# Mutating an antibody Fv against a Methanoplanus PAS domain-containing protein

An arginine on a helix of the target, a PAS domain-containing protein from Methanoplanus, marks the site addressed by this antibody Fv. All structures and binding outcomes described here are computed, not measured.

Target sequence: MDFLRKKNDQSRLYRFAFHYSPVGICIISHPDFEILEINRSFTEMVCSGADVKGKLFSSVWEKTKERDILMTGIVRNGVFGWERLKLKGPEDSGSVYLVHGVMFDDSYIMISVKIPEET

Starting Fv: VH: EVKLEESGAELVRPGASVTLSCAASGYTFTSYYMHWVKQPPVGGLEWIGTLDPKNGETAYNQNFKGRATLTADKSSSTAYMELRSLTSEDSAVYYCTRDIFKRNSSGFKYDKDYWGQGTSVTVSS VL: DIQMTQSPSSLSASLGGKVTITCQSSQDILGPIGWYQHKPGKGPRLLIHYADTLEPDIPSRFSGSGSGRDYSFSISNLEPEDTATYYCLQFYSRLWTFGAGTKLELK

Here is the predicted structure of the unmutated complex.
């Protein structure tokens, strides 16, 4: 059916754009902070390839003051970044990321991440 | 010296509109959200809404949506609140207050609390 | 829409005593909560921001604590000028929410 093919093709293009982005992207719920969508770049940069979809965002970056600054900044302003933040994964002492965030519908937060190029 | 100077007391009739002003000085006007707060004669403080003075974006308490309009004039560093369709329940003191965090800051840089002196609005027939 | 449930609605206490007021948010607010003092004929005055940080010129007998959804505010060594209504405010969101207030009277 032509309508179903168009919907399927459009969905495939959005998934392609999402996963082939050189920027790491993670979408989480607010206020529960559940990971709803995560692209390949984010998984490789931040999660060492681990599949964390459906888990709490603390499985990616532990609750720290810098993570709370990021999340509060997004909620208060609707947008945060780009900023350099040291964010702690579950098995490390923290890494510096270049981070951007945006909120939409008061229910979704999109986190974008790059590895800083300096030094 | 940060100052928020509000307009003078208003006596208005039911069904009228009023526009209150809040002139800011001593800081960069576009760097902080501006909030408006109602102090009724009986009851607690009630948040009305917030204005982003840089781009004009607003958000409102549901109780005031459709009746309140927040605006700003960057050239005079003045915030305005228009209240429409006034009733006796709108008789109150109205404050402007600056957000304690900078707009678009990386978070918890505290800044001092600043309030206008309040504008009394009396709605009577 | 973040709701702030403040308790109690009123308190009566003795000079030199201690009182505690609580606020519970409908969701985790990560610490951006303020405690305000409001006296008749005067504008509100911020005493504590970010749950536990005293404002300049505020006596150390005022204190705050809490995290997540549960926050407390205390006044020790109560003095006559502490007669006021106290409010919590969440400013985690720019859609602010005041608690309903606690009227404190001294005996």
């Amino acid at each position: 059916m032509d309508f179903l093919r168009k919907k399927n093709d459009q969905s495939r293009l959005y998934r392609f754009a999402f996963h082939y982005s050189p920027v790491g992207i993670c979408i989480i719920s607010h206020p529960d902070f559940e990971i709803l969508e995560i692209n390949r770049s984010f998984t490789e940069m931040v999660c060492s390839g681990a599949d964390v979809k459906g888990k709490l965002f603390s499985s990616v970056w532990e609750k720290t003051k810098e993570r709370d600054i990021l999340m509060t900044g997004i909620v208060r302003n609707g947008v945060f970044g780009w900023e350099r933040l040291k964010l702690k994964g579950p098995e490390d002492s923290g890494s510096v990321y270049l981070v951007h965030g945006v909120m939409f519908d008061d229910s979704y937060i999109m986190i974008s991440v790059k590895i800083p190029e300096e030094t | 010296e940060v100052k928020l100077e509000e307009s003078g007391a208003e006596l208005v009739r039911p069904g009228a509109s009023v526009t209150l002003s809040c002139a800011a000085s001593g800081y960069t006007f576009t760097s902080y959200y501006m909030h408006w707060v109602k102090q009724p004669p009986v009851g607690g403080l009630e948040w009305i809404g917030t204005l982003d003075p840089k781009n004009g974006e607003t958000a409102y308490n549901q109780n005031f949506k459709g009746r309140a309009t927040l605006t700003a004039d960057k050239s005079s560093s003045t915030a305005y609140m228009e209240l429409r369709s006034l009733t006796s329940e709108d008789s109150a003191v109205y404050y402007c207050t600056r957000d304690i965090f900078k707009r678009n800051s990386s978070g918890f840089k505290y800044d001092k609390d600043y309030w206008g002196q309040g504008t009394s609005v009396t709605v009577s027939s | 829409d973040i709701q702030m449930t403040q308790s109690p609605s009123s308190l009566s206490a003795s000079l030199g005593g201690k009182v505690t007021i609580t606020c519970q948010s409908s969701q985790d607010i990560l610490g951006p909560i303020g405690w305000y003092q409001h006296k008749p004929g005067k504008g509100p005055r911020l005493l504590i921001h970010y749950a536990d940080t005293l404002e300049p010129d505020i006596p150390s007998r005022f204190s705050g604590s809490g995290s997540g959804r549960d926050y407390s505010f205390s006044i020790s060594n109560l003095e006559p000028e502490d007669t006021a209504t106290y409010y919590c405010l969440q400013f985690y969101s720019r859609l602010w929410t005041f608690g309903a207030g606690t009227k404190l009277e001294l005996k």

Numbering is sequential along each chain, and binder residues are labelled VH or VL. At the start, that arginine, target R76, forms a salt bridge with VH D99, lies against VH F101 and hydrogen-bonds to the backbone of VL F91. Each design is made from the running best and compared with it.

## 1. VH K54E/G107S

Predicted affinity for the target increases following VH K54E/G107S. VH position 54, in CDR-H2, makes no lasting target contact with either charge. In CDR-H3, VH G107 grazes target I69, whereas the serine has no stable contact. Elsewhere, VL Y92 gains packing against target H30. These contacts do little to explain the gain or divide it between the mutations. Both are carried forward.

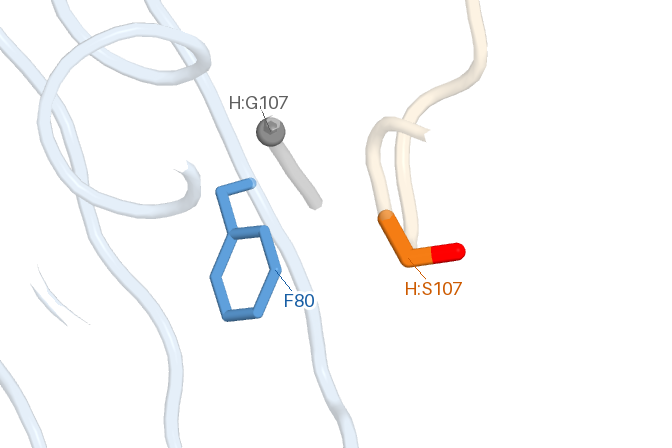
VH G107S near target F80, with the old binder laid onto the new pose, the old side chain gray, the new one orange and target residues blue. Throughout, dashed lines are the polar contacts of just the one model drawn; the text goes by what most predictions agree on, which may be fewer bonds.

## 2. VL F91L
┄┄┄┄┄┄
**WHAT THIS TASK INVOLVES**:
What you give back must be the data above, reproduced exactly and free of pictures.

**ANSWER TO THIS EXERCISE**:
# Mutating an antibody Fv against a Methanoplanus PAS domain-containing protein

An arginine on a helix of the target, a PAS domain-containing protein from Methanoplanus, marks the site addressed by this antibody Fv. All structures and binding outcomes described here are computed, not measured.

Target sequence: MDFLRKKNDQSRLYRFAFHYSPVGICIISHPDFEILEINRSFTEMVCSGADVKGKLFSSVWEKTKERDILMTGIVRNGVFGWERLKLKGPEDSGSVYLVHGVMFDDSYIMISVKIPEET

Starting Fv: VH: EVKLEESGAELVRPGASVTLSCAASGYTFTSYYMHWVKQPPVGGLEWIGTLDPKNGETAYNQNFKGRATLTADKSSSTAYMELRSLTSEDSAVYYCTRDIFKRNSSGFKYDKDYWGQGTSVTVSS VL: DIQMTQSPSSLSASLGGKVTITCQSSQDILGPIGWYQHKPGKGPRLLIHYADTLEPDIPSRFSGSGSGRDYSFSISNLEPEDTATYYCLQFYSRLWTFGAGTKLELK

Here is the predicted structure of the unmutated complex.
């Protein structure tokens, strides 16, 4: 059916754009902070390839003051970044990321991440 | 010296509109959200809404949506609140207050609390 | 829409005593909560921001604590000028929410 093919093709293009982005992207719920969508770049940069979809965002970056600054900044302003933040994964002492965030519908937060190029 | 100077007391009739002003000085006007707060004669403080003075974006308490309009004039560093369709329940003191965090800051840089002196609005027939 | 449930609605206490007021948010607010003092004929005055940080010129007998959804505010060594209504405010969101207030009277 032509309508179903168009919907399927459009969905495939959005998934392609999402996963082939050189920027790491993670979408989480607010206020529960559940990971709803995560692209390949984010998984490789931040999660060492681990599949964390459906888990709490603390499985990616532990609750720290810098993570709370990021999340509060997004909620208060609707947008945060780009900023350099040291964010702690579950098995490390923290890494510096270049981070951007945006909120939409008061229910979704999109986190974008790059590895800083300096030094 | 940060100052928020509000307009003078208003006596208005039911069904009228009023526009209150809040002139800011001593800081960069576009760097902080501006909030408006109602102090009724009986009851607690009630948040009305917030204005982003840089781009004009607003958000409102549901109780005031459709009746309140927040605006700003960057050239005079003045915030305005228009209240429409006034009733006796709108008789109150109205404050402007600056957000304690900078707009678009990386978070918890505290800044001092600043309030206008309040504008009394009396709605009577 | 973040709701702030403040308790109690009123308190009566003795000079030199201690009182505690609580606020519970409908969701985790990560610490951006303020405690305000409001006296008749005067504008509100911020005493504590970010749950536990005293404002300049505020006596150390005022204190705050809490995290997540549960926050407390205390006044020790109560003095006559502490007669006021106290409010919590969440400013985690720019859609602010005041608690309903606690009227404190001294005996």
């Amino acid at each position: 059916m032509d309508f179903l093919r168009k919907k399927n093709d459009q969905s495939r293009l959005y998934r392609f754009a999402f996963h082939y982005s050189p920027v790491g992207i993670c979408i989480i719920s607010h206020p529960d902070f559940e990971i709803l969508e995560i692209n390949r770049s984010f998984t490789e940069m931040v999660c060492s390839g681990a599949d964390v979809k459906g888990k709490l965002f603390s499985s990616v970056w532990e609750k720290t003051k810098e993570r709370d600054i990021l999340m509060t900044g997004i909620v208060r302003n609707g947008v945060f970044g780009w900023e350099r933040l040291k964010l702690k994964g579950p098995e490390d002492s923290g890494s510096v990321y270049l981070v951007h965030g945006v909120m939409f519908d008061d229910s979704y937060i999109m986190i974008s991440v790059k590895i800083p190029e300096e030094t | 010296e940060v100052k928020l100077e509000e307009s003078g007391a208003e006596l208005v009739r039911p069904g009228a509109s009023v526009t209150l002003s809040c002139a800011a000085s001593g800081y960069t006007f576009t760097s902080y959200y501006m909030h408006w707060v109602k102090q009724p004669p009986v009851g607690g403080l009630e948040w009305i809404g917030t204005l982003d003075p840089k781009n004009g974006e607003t958000a409102y308490n549901q109780n005031f949506k459709g009746r309140a309009t927040l605006t700003a004039d960057k050239s005079s560093s003045t915030a305005y609140m228009e209240l429409r369709s006034l009733t006796s329940e709108d008789s109150a003191v109205y404050y402007c207050t600056r957000d304690i965090f900078k707009r678009n800051s990386s978070g918890f840089k505290y800044d001092k609390d600043y309030w206008g002196q309040g504008t009394s609005v009396t709605v009577s027939s | 829409d973040i709701q702030m449930t403040q308790s109690p609605s009123s308190l009566s206490a003795s000079l030199g005593g201690k009182v505690t007021i609580t606020c519970q948010s409908s969701q985790d607010i990560l610490g951006p909560i303020g405690w305000y003092q409001h006296k008749p004929g005067k504008g509100p005055r911020l005493l504590i921001h970010y749950a536990d940080t005293l404002e300049p010129d505020i006596p150390s007998r005022f204190s705050g604590s809490g995290s997540g959804r549960d926050y407390s505010f205390s006044i020790s060594n109560l003095e006559p000028e502490d007669t006021a209504t106290y409010y919590c405010l969440q400013f985690y969101s720019r859609l602010w929410t005041f608690g309903a207030g606690t009227k404190l009277e001294l005996k």

Numbering is sequential along each chain, and binder residues are labelled VH or VL. At the start, that arginine, target R76, forms a salt bridge with VH D99, lies against VH F101 and hydrogen-bonds to the backbone of VL F91. Each design is made from the running best and compared with it.

## 1. VH K54E/G107S

Predicted affinity for the target increases following VH K54E/G107S. VH position 54, in CDR-H2, makes no lasting target contact with either charge. In CDR-H3, VH G107 grazes target I69, whereas the serine has no stable contact. Elsewhere, VL Y92 gains packing against target H30. These contacts do little to explain the gain or divide it between the mutations. Both are carried forward.

VH G107S near target F80, with the old binder laid onto the new pose, the old side chain gray, the new one orange and target residues blue. Throughout, dashed lines are the polar contacts of just the one model drawn; the text goes by what most predictions agree on, which may be fewer bonds.

## 2. VL F91L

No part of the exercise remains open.